=== THE INPUT ===
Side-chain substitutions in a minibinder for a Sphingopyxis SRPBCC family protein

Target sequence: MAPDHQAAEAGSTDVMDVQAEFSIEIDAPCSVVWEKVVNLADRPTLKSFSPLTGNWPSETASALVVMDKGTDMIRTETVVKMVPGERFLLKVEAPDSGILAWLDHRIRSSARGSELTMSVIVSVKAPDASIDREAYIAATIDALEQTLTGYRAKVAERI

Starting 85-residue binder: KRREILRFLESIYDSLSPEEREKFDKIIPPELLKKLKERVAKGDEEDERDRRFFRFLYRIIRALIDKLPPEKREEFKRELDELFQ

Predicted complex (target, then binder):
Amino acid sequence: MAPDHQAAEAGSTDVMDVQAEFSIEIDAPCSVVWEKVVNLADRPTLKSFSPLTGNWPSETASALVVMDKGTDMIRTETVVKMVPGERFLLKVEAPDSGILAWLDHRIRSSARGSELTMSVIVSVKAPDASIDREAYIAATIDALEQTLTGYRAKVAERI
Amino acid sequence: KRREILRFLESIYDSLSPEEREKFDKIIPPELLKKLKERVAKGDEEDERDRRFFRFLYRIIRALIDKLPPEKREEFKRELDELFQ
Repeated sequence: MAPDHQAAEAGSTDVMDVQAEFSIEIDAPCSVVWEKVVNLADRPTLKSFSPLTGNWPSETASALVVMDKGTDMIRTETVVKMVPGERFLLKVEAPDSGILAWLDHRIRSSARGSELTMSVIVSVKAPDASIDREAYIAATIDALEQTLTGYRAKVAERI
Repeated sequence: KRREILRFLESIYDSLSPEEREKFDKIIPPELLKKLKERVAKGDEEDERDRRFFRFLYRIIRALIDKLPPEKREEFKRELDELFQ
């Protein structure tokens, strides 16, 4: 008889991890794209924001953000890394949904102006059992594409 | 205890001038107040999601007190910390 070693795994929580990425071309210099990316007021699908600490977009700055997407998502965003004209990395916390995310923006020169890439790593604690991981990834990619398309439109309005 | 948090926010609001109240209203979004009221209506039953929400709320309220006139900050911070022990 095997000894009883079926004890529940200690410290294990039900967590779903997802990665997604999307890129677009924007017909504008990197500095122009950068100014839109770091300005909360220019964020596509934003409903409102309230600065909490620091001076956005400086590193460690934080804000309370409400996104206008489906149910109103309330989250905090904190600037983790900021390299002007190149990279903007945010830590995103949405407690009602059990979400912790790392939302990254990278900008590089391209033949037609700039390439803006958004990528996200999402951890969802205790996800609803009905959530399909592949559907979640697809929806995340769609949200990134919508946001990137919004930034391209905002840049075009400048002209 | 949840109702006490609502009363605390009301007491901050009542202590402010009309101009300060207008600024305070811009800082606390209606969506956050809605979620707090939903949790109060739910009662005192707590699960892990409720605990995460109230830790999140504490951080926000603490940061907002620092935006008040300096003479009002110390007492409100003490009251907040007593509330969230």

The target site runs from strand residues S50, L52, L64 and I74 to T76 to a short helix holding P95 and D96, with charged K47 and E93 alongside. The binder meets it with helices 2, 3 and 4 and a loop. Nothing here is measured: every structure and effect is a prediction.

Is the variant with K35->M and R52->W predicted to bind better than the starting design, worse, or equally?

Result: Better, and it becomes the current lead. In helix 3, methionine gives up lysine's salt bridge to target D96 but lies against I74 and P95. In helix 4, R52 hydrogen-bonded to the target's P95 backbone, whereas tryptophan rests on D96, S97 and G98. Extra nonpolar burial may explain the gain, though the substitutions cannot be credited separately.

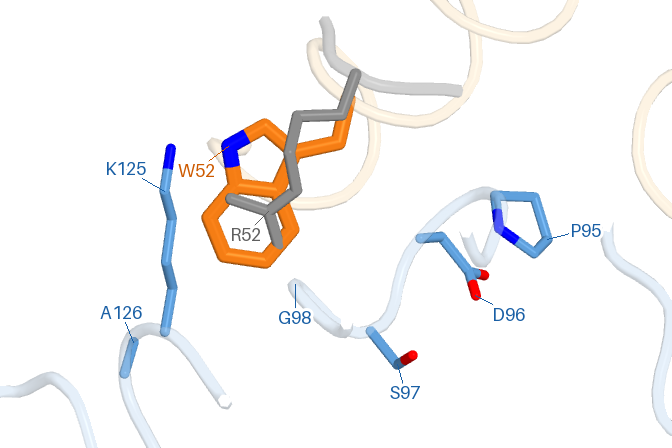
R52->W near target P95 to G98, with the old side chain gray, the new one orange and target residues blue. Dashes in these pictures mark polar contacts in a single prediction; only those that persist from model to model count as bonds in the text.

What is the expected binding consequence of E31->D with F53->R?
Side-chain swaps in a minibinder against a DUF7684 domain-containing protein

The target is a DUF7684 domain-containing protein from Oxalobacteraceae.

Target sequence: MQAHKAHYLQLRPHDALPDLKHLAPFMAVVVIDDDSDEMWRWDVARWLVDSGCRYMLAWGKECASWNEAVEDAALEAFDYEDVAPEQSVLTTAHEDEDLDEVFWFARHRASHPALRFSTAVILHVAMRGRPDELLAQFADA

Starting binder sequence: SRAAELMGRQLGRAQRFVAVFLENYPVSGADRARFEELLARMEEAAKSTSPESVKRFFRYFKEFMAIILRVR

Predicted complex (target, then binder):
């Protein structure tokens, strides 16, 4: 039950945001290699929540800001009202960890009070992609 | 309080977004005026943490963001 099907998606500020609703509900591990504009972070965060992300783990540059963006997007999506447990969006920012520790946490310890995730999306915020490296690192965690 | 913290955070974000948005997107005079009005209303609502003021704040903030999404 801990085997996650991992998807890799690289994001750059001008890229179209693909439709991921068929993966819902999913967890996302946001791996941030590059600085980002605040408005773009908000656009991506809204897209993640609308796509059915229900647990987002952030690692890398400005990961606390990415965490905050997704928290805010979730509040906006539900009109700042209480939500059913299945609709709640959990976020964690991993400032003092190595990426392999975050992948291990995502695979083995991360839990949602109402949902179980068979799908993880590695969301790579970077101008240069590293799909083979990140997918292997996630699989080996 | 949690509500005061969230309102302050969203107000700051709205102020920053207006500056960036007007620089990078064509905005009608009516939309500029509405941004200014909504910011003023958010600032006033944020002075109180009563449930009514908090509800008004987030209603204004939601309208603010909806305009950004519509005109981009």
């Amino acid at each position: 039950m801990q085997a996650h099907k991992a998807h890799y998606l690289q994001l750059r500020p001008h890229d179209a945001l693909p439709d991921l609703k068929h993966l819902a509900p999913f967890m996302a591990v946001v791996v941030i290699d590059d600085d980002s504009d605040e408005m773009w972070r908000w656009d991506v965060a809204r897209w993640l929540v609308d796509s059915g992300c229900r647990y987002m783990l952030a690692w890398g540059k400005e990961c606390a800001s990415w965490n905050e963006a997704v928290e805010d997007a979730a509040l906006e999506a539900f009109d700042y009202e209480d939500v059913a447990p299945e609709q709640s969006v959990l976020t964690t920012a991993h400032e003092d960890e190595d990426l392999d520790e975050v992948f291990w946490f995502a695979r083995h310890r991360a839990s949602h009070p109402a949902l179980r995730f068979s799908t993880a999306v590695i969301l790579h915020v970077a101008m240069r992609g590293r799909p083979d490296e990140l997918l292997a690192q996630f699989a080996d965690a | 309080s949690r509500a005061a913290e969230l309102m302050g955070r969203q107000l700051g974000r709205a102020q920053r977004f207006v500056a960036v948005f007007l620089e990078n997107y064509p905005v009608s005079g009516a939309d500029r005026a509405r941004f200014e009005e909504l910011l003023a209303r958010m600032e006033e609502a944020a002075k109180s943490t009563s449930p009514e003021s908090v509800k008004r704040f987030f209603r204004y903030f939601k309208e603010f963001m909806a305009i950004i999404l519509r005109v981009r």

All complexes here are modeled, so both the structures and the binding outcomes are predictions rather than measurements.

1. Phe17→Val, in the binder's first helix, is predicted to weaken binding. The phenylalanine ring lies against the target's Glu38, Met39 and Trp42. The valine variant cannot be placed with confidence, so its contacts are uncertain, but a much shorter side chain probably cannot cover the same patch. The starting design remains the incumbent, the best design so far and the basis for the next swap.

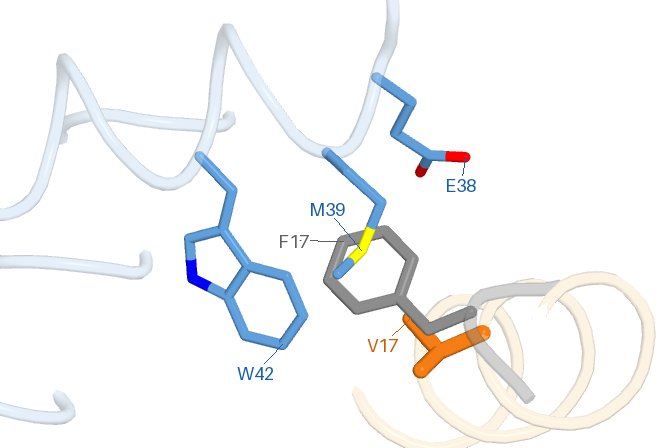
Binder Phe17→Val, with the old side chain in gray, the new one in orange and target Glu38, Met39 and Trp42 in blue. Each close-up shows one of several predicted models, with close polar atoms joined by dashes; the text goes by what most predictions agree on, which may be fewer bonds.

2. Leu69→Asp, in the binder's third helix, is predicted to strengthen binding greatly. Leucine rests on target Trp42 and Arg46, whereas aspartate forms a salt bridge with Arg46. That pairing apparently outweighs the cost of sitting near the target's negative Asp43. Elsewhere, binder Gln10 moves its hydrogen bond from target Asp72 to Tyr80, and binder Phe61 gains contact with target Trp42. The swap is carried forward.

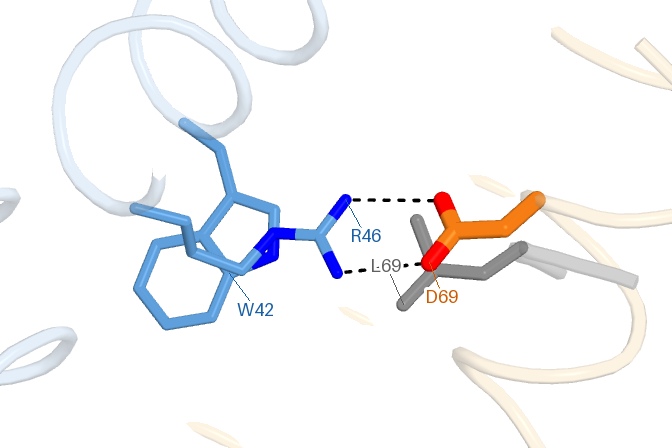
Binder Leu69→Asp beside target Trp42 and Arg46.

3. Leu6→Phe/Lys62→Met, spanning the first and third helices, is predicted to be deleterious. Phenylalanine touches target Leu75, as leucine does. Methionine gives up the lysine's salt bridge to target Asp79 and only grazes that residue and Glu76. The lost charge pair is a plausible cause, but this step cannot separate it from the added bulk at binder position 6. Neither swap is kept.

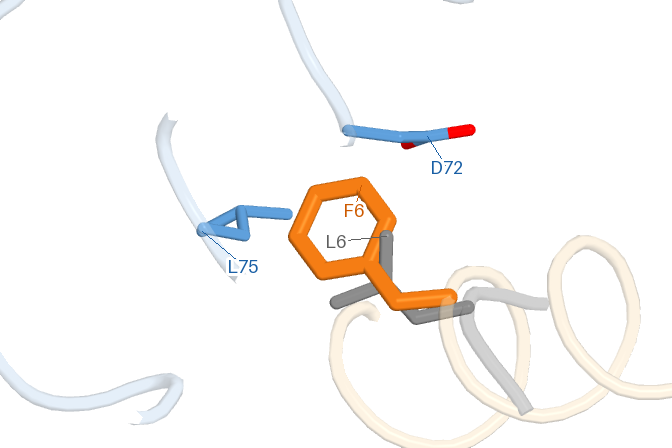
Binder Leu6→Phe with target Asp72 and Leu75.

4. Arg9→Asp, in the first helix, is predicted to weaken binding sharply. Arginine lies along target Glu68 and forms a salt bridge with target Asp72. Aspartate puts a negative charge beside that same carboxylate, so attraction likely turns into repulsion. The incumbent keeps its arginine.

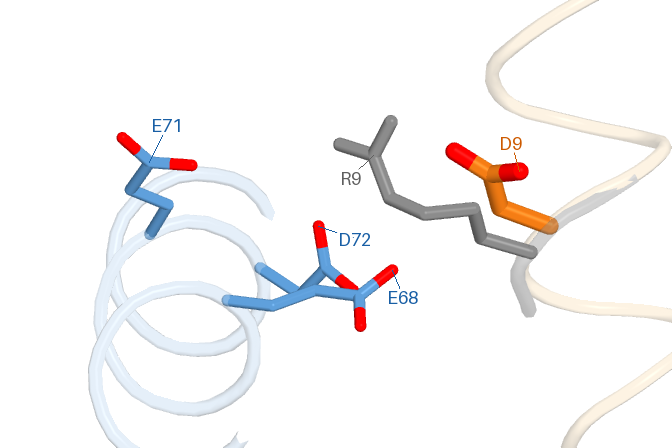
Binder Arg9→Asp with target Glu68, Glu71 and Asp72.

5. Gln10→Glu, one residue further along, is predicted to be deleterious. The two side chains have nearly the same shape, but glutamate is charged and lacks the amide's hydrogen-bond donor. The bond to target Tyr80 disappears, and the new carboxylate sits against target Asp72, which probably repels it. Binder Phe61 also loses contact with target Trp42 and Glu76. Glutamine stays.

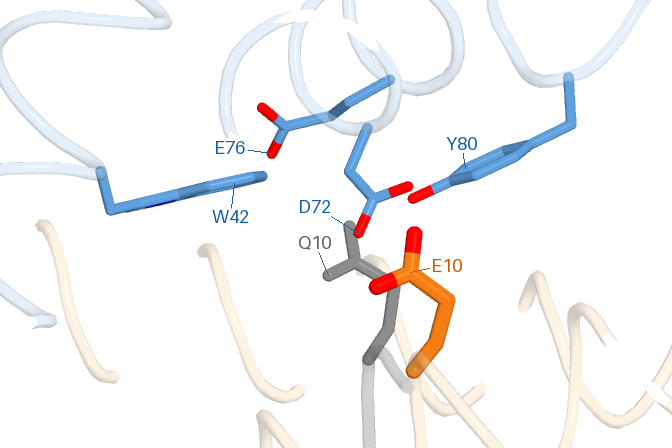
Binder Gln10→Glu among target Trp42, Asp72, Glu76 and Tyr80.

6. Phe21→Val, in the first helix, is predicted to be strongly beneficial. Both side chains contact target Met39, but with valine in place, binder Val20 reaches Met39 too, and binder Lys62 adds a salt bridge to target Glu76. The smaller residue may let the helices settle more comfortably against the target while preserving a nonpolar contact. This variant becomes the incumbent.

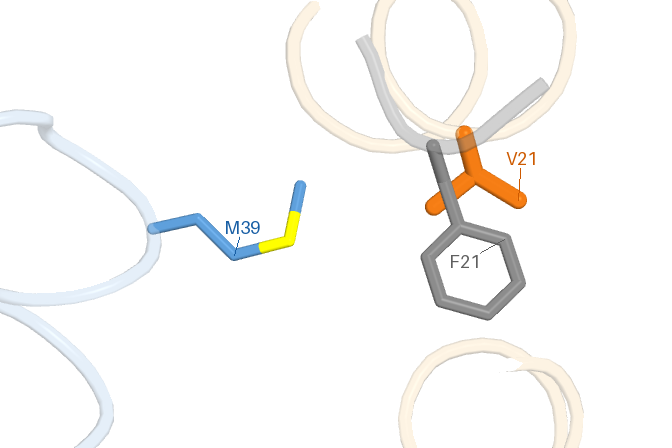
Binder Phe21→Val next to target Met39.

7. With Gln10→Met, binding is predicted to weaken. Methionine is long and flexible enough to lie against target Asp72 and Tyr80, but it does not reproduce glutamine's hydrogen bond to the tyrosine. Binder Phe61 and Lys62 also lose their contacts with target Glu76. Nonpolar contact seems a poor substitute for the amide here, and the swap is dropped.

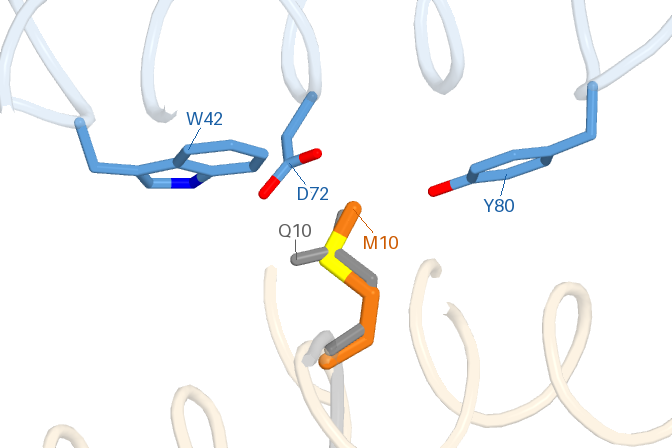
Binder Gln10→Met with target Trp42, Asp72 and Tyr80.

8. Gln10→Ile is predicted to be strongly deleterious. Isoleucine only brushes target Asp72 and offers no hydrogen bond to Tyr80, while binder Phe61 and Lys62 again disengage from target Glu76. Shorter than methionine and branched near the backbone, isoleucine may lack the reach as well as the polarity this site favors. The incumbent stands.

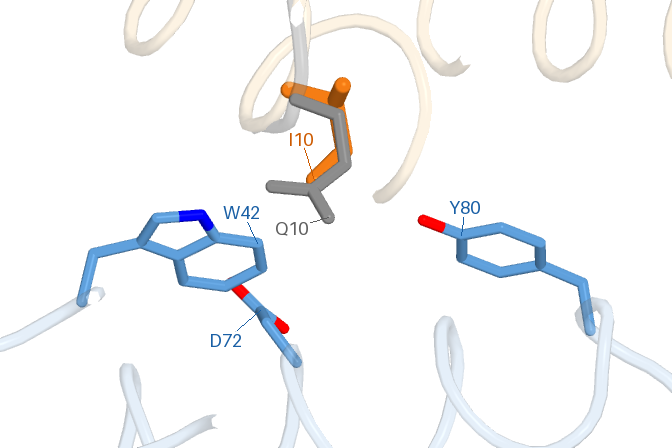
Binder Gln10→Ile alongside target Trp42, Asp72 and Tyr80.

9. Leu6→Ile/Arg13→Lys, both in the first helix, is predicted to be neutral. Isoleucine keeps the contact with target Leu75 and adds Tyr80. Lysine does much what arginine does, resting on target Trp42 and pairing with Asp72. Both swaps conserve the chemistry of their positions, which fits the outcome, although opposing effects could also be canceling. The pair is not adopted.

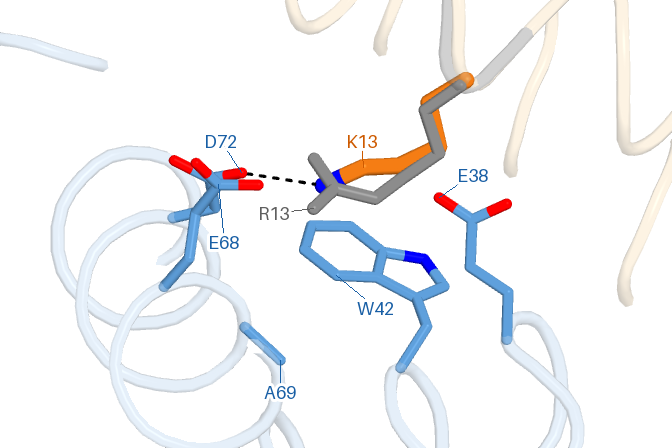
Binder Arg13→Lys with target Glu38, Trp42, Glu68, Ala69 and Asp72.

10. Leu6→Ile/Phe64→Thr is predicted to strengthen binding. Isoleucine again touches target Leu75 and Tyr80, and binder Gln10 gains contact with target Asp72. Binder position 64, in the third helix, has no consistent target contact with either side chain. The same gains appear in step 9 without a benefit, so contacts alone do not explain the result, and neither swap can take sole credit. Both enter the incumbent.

=== TASK ===
Each line in the data that holds the word "domain" must be copied.

=== RESPONSE BOX ===
Side-chain swaps in a minibinder against a DUF7684 domain-containing protein
The target is a DUF7684 domain-containing protein from Oxalobacteraceae.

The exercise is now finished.